#### [Prompt]
The answer must be only the lines below from the one holding "## The binder's strands and loops" down to the one holding "Step 6. How does I4V+Y20W rank?", ends included, printed exactly; please omit all pictures.

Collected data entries
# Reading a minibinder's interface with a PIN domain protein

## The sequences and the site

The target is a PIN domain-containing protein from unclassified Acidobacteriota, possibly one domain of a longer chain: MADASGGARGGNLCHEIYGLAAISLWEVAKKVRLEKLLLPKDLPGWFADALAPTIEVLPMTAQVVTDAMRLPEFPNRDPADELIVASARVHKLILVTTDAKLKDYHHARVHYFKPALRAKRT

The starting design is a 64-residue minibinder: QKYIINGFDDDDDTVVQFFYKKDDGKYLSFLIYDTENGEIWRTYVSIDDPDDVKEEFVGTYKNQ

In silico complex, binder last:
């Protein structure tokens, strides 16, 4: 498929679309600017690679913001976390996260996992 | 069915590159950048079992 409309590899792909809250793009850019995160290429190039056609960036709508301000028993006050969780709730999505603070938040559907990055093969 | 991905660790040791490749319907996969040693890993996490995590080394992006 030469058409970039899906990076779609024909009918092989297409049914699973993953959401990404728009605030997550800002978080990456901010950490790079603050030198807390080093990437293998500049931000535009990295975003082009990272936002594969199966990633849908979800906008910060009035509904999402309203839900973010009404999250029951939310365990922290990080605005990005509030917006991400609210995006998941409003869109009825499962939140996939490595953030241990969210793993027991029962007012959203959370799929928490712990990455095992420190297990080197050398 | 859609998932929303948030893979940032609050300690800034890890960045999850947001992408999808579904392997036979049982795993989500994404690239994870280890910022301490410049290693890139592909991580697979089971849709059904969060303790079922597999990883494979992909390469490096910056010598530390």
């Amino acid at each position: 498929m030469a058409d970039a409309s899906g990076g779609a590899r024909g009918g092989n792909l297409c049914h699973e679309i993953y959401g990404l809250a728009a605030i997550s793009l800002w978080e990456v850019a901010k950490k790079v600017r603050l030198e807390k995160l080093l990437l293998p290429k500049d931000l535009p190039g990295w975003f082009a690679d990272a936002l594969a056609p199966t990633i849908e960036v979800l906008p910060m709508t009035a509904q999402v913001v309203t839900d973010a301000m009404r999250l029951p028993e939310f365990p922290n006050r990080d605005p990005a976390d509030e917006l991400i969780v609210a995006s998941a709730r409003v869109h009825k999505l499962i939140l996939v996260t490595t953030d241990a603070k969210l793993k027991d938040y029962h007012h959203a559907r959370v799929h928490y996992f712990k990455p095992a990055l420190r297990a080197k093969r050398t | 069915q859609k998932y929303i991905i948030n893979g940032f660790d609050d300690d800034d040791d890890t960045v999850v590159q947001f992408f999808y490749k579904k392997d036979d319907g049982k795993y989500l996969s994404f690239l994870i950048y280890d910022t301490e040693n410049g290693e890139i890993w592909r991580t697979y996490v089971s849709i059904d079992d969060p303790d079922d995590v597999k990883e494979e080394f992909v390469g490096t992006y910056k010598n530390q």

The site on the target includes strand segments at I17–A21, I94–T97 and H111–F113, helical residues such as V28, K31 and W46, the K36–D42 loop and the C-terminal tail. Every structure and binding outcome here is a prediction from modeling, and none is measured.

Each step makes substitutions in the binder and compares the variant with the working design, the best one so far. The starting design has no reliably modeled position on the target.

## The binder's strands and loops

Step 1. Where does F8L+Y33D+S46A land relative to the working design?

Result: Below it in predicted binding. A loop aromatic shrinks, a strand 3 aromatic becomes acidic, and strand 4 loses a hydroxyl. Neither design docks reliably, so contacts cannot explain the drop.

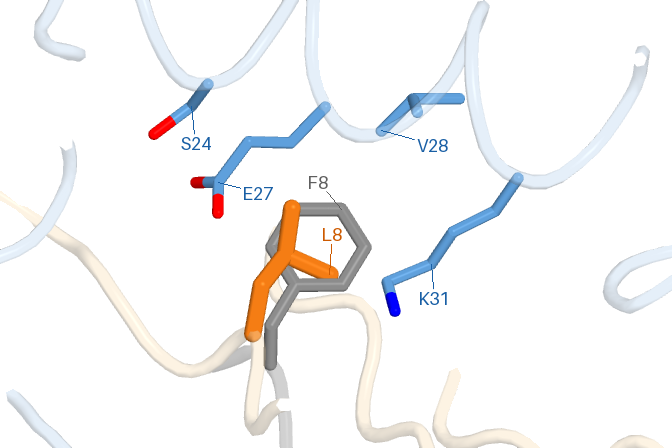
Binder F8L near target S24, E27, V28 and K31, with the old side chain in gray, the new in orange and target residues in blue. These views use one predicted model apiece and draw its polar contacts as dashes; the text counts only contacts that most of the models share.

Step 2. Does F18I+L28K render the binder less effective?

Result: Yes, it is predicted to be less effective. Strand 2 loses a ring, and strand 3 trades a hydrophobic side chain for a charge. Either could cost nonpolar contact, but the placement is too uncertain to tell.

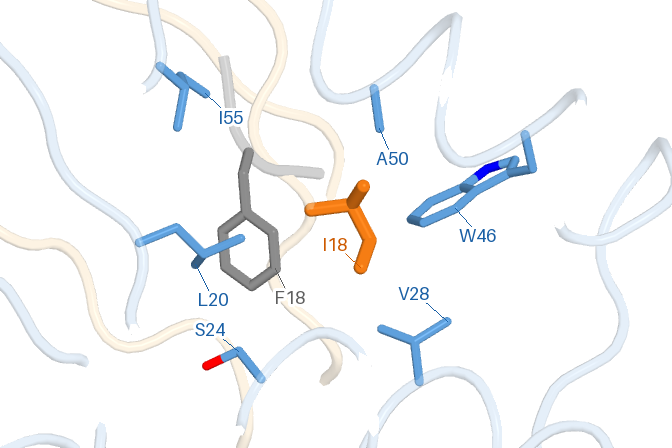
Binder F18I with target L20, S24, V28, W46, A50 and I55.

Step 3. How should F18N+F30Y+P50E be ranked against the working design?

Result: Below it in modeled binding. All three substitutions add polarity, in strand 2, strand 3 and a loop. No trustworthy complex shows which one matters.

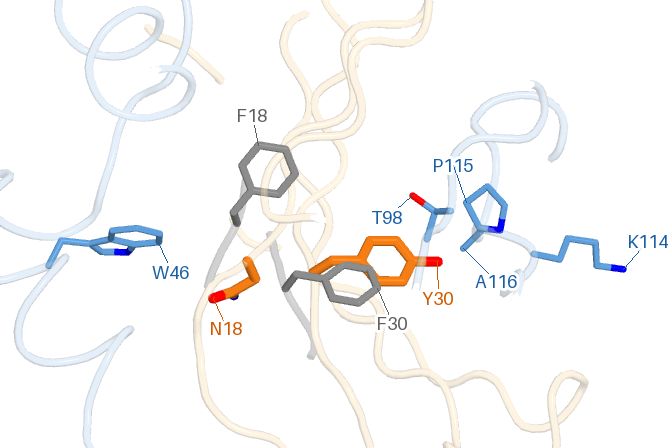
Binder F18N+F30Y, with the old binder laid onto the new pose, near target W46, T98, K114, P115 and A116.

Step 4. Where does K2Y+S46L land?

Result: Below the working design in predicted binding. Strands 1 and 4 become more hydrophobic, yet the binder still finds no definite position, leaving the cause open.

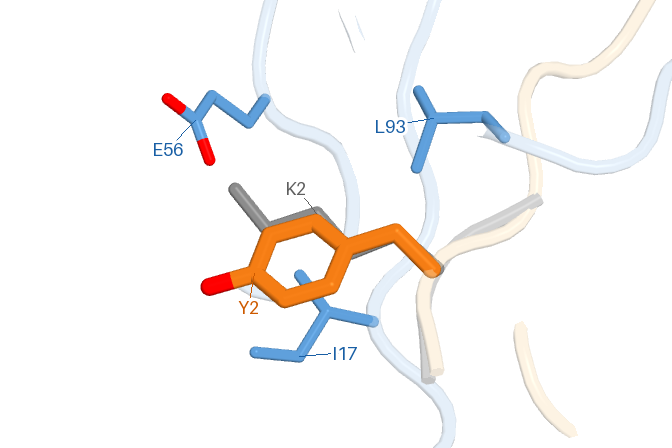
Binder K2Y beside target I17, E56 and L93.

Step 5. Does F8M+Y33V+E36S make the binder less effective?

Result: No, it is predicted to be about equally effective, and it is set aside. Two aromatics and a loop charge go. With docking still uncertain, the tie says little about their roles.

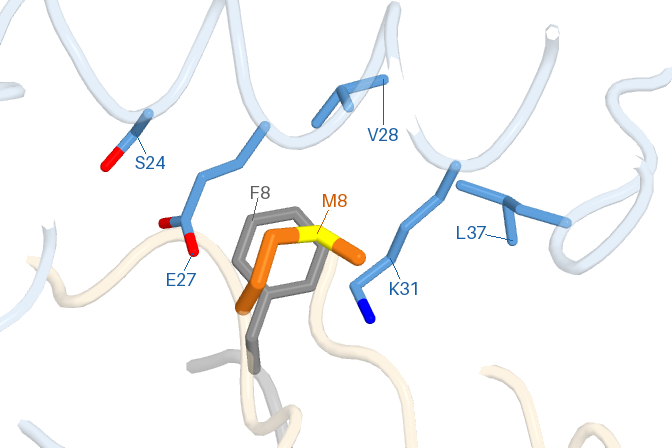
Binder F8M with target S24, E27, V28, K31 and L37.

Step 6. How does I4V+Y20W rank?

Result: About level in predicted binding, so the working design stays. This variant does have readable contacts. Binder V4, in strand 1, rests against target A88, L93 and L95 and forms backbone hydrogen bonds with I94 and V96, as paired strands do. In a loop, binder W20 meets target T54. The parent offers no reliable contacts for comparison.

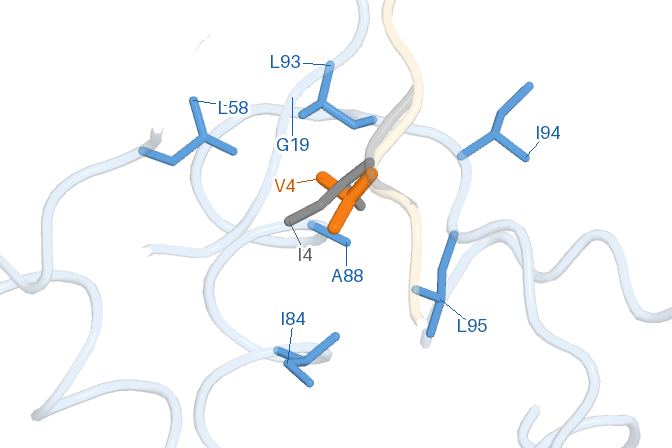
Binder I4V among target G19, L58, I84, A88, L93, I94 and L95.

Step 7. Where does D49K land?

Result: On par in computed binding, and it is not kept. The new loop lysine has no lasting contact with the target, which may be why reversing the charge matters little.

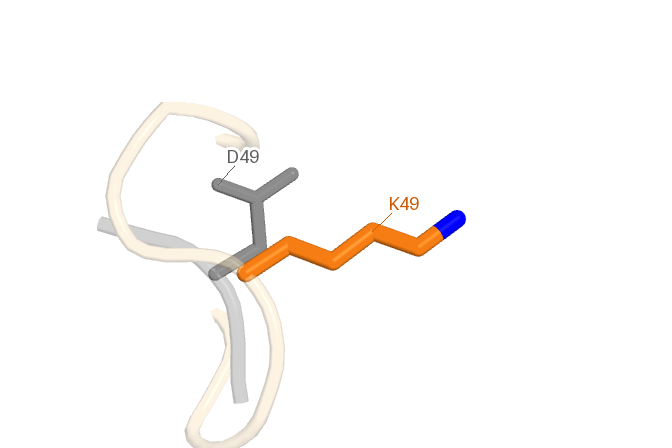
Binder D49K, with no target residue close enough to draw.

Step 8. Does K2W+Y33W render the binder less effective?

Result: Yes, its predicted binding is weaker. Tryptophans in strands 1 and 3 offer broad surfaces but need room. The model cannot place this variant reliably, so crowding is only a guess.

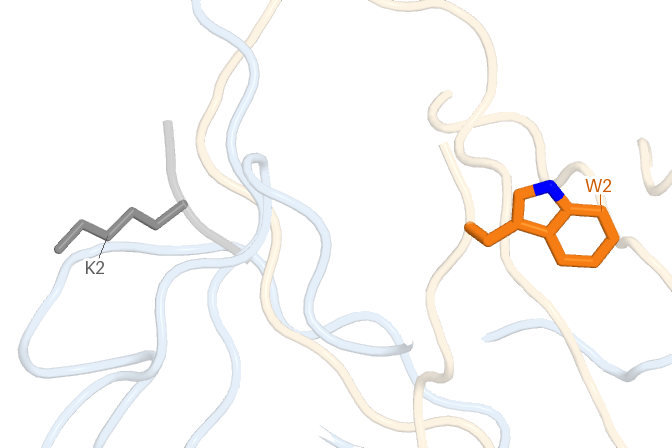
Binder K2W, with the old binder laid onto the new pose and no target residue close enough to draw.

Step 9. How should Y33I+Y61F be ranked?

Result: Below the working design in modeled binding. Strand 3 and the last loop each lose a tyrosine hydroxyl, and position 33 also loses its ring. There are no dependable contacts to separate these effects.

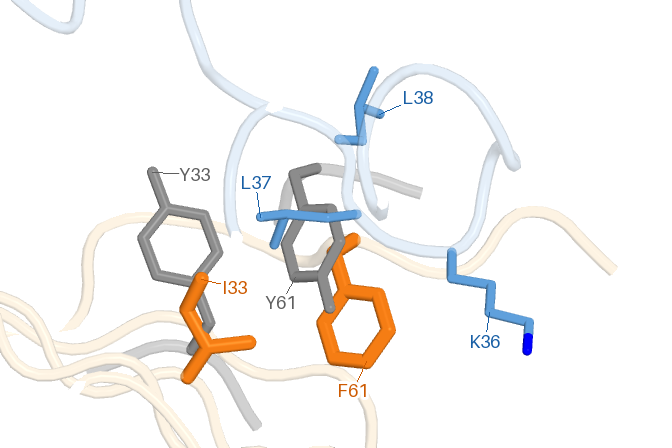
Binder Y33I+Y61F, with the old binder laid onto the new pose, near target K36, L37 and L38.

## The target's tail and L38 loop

#### [Expected answer]
## The binder's strands and loops

Step 1. Where does F8L+Y33D+S46A land relative to the working design?

Result: Below it in predicted binding. A loop aromatic shrinks, a strand 3 aromatic becomes acidic, and strand 4 loses a hydroxyl. Neither design docks reliably, so contacts cannot explain the drop.

Binder F8L near target S24, E27, V28 and K31, with the old side chain in gray, the new in orange and target residues in blue. These views use one predicted model apiece and draw its polar contacts as dashes; the text counts only contacts that most of the models share.

Step 2. Does F18I+L28K render the binder less effective?

Result: Yes, it is predicted to be less effective. Strand 2 loses a ring, and strand 3 trades a hydrophobic side chain for a charge. Either could cost nonpolar contact, but the placement is too uncertain to tell.

Binder F18I with target L20, S24, V28, W46, A50 and I55.

Step 3. How should F18N+F30Y+P50E be ranked against the working design?

Result: Below it in modeled binding. All three substitutions add polarity, in strand 2, strand 3 and a loop. No trustworthy complex shows which one matters.

Binder F18N+F30Y, with the old binder laid onto the new pose, near target W46, T98, K114, P115 and A116.

Step 4. Where does K2Y+S46L land?

Result: Below the working design in predicted binding. Strands 1 and 4 become more hydrophobic, yet the binder still finds no definite position, leaving the cause open.

Binder K2Y beside target I17, E56 and L93.

Step 5. Does F8M+Y33V+E36S make the binder less effective?

Result: No, it is predicted to be about equally effective, and it is set aside. Two aromatics and a loop charge go. With docking still uncertain, the tie says little about their roles.

Binder F8M with target S24, E27, V28, K31 and L37.

Step 6. How does I4V+Y20W rank?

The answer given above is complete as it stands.